DATA FOR THIS TASK: Begin

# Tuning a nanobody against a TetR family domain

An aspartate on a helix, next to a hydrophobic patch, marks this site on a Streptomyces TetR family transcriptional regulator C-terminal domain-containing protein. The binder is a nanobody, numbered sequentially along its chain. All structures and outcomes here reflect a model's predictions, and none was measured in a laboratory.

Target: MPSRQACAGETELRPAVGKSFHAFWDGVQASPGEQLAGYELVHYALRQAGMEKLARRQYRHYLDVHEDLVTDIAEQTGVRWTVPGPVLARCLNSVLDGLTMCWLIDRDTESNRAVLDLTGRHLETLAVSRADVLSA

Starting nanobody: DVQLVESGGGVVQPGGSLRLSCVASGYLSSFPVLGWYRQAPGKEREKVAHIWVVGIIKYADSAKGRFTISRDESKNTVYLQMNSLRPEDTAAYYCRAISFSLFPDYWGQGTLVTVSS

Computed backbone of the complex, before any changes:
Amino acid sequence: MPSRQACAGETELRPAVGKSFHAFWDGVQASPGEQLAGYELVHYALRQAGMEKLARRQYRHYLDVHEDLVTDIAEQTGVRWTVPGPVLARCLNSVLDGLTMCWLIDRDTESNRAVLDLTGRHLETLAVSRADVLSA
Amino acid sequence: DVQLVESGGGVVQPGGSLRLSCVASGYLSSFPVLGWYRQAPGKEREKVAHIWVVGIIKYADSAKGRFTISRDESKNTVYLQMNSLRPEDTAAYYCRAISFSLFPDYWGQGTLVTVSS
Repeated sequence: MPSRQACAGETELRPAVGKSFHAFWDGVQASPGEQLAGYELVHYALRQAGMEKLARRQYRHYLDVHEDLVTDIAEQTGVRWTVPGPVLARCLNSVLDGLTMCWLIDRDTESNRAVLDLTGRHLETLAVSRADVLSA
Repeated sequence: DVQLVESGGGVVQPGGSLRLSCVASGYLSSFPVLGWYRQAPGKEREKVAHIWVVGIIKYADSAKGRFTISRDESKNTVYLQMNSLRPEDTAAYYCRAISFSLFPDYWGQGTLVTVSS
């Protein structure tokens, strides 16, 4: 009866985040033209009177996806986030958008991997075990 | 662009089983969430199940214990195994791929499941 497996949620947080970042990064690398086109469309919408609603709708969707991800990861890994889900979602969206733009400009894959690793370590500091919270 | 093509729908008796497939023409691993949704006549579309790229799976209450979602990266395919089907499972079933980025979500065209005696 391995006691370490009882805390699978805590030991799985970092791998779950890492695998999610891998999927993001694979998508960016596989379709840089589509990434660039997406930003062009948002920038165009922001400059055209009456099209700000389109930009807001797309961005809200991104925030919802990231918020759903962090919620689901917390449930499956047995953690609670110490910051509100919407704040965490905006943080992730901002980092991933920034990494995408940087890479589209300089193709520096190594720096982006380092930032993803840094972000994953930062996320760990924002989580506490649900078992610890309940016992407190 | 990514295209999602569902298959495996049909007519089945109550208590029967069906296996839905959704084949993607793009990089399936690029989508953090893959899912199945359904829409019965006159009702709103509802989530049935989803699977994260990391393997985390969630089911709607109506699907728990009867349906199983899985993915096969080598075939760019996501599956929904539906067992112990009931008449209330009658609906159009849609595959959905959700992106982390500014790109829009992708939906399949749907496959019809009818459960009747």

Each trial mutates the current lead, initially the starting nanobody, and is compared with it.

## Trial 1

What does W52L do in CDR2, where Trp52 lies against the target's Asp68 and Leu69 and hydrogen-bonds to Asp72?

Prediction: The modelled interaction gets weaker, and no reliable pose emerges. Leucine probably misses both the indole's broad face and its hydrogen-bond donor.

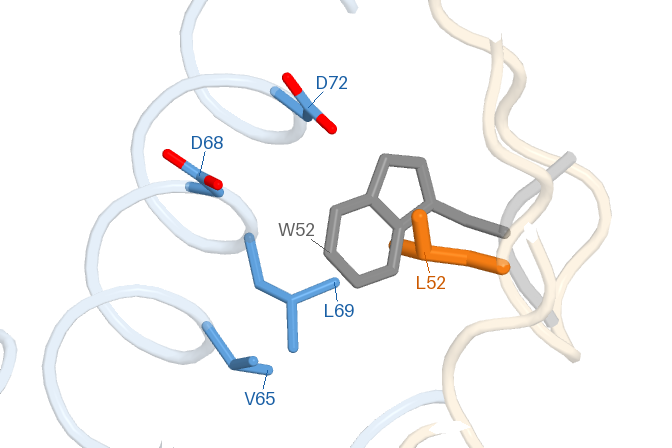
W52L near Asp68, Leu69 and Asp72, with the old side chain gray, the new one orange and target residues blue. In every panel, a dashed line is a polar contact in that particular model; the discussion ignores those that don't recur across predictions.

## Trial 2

DATA FOR THIS TASK: End
DATA FOR THIS TASK: Begin

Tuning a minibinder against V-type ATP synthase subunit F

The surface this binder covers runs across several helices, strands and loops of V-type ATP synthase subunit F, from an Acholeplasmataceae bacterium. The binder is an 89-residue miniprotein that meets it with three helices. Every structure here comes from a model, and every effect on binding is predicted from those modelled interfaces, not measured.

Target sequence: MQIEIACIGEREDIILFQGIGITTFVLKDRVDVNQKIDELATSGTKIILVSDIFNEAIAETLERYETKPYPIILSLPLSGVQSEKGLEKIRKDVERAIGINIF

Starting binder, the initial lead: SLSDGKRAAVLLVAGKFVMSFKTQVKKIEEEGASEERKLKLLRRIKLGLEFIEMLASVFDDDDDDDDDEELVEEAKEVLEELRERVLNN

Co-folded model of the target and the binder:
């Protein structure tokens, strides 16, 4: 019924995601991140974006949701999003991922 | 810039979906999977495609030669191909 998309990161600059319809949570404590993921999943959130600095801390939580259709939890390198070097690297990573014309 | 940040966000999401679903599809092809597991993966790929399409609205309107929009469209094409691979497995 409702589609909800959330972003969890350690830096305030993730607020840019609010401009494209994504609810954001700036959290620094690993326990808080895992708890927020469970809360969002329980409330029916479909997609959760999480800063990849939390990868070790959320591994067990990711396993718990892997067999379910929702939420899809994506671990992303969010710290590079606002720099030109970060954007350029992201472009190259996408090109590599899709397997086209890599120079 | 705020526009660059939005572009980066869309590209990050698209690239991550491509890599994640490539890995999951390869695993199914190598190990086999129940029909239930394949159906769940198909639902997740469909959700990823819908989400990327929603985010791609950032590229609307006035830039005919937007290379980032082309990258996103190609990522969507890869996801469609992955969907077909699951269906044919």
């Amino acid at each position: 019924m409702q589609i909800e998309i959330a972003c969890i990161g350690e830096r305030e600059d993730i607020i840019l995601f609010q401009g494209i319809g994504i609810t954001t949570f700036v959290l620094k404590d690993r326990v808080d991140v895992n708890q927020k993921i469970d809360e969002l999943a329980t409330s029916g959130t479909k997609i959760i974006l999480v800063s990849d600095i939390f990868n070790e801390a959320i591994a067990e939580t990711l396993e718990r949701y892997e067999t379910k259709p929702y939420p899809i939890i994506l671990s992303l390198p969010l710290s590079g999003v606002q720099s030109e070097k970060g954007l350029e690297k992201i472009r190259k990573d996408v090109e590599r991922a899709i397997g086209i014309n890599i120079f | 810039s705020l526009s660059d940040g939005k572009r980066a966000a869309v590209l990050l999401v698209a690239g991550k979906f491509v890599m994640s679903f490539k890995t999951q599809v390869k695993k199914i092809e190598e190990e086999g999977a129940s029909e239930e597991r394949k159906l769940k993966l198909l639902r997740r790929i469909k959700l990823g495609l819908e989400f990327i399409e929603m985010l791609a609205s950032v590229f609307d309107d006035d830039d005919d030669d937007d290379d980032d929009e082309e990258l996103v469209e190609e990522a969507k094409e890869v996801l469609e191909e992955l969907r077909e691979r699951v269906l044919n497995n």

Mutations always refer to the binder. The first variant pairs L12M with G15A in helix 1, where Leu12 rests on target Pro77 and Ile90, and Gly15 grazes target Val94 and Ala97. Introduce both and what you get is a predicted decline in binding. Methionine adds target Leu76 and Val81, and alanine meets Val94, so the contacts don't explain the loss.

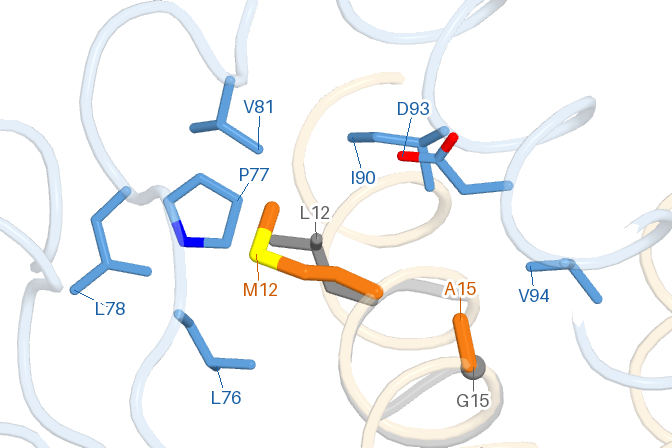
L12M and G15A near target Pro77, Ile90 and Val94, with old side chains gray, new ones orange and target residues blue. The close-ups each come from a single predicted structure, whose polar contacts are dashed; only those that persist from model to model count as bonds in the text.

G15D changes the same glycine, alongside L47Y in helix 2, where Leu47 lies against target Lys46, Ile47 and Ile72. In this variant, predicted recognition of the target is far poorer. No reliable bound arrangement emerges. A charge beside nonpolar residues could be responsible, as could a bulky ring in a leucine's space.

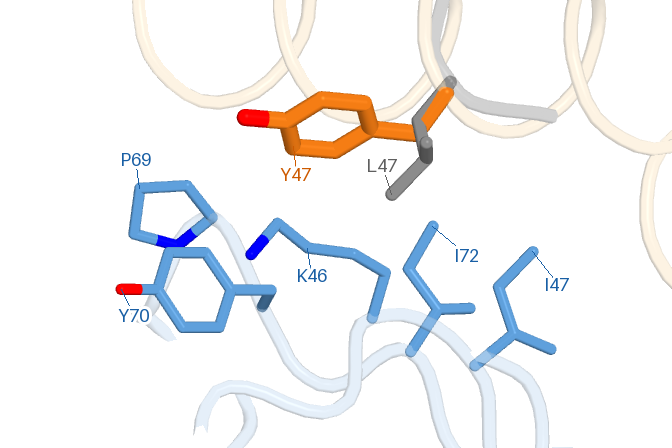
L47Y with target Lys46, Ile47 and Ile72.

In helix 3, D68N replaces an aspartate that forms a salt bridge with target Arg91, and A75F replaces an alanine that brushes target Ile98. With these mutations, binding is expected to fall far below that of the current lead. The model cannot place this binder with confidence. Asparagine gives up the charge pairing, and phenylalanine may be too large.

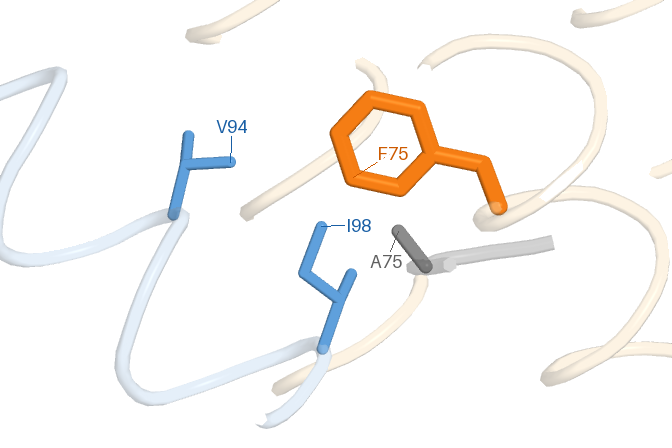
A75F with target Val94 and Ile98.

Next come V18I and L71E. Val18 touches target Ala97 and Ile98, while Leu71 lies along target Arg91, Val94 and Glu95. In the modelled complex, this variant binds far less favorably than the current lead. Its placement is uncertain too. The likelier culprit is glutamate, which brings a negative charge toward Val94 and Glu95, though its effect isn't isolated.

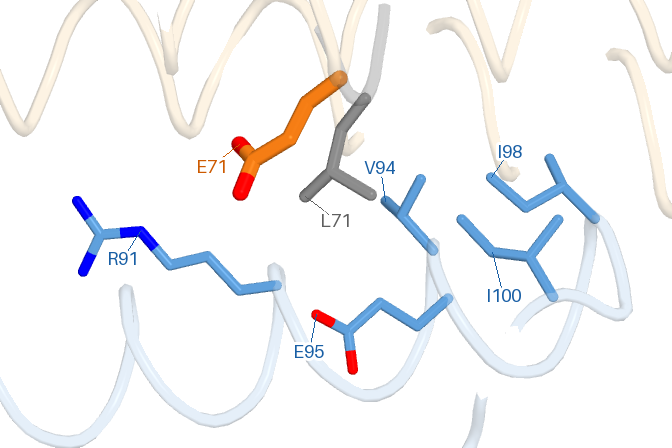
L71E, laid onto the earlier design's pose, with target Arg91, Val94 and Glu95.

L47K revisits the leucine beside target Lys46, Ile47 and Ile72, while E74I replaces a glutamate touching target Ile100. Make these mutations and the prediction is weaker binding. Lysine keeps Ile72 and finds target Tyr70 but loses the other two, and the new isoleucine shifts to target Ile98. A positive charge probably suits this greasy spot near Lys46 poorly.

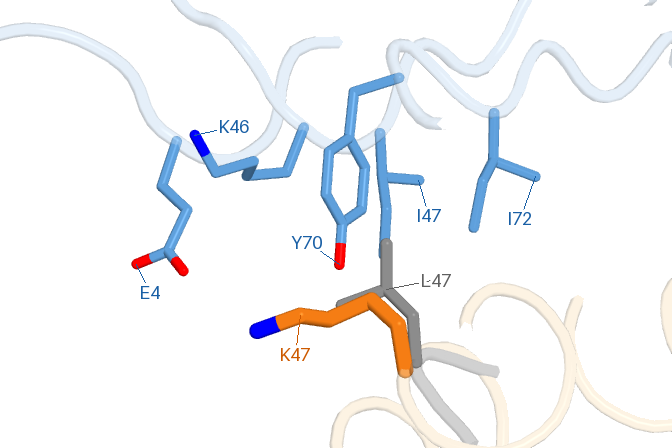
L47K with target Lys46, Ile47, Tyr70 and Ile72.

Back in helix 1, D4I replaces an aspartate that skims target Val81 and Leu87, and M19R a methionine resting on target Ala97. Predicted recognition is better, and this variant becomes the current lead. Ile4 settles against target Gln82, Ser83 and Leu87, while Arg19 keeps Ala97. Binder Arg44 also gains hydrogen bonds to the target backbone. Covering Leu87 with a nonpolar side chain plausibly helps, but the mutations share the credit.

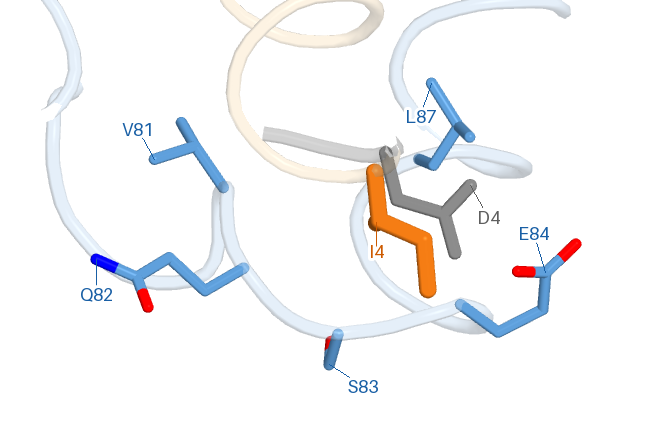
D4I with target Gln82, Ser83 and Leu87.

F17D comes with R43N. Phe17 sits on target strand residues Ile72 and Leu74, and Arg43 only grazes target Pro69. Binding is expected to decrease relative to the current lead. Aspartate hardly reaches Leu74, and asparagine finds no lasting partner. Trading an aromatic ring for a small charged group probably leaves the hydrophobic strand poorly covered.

DATA FOR THIS TASK: End

* _HOW TO COMPLETE THIS TASK_:
Among the entries above, copy exactly the stretch from the line holding "Next come V18I" through the line holding "L71E, laid onto", leaving out any pictures.

* _ANSWER TO THIS PROBLEM_:
Next come V18I and L71E. Val18 touches target Ala97 and Ile98, while Leu71 lies along target Arg91, Val94 and Glu95. In the modelled complex, this variant binds far less favorably than the current lead. Its placement is uncertain too. The likelier culprit is glutamate, which brings a negative charge toward Val94 and Glu95, though its effect isn't isolated.

L71E, laid onto the earlier design's pose, with target Arg91, Val94 and Glu95.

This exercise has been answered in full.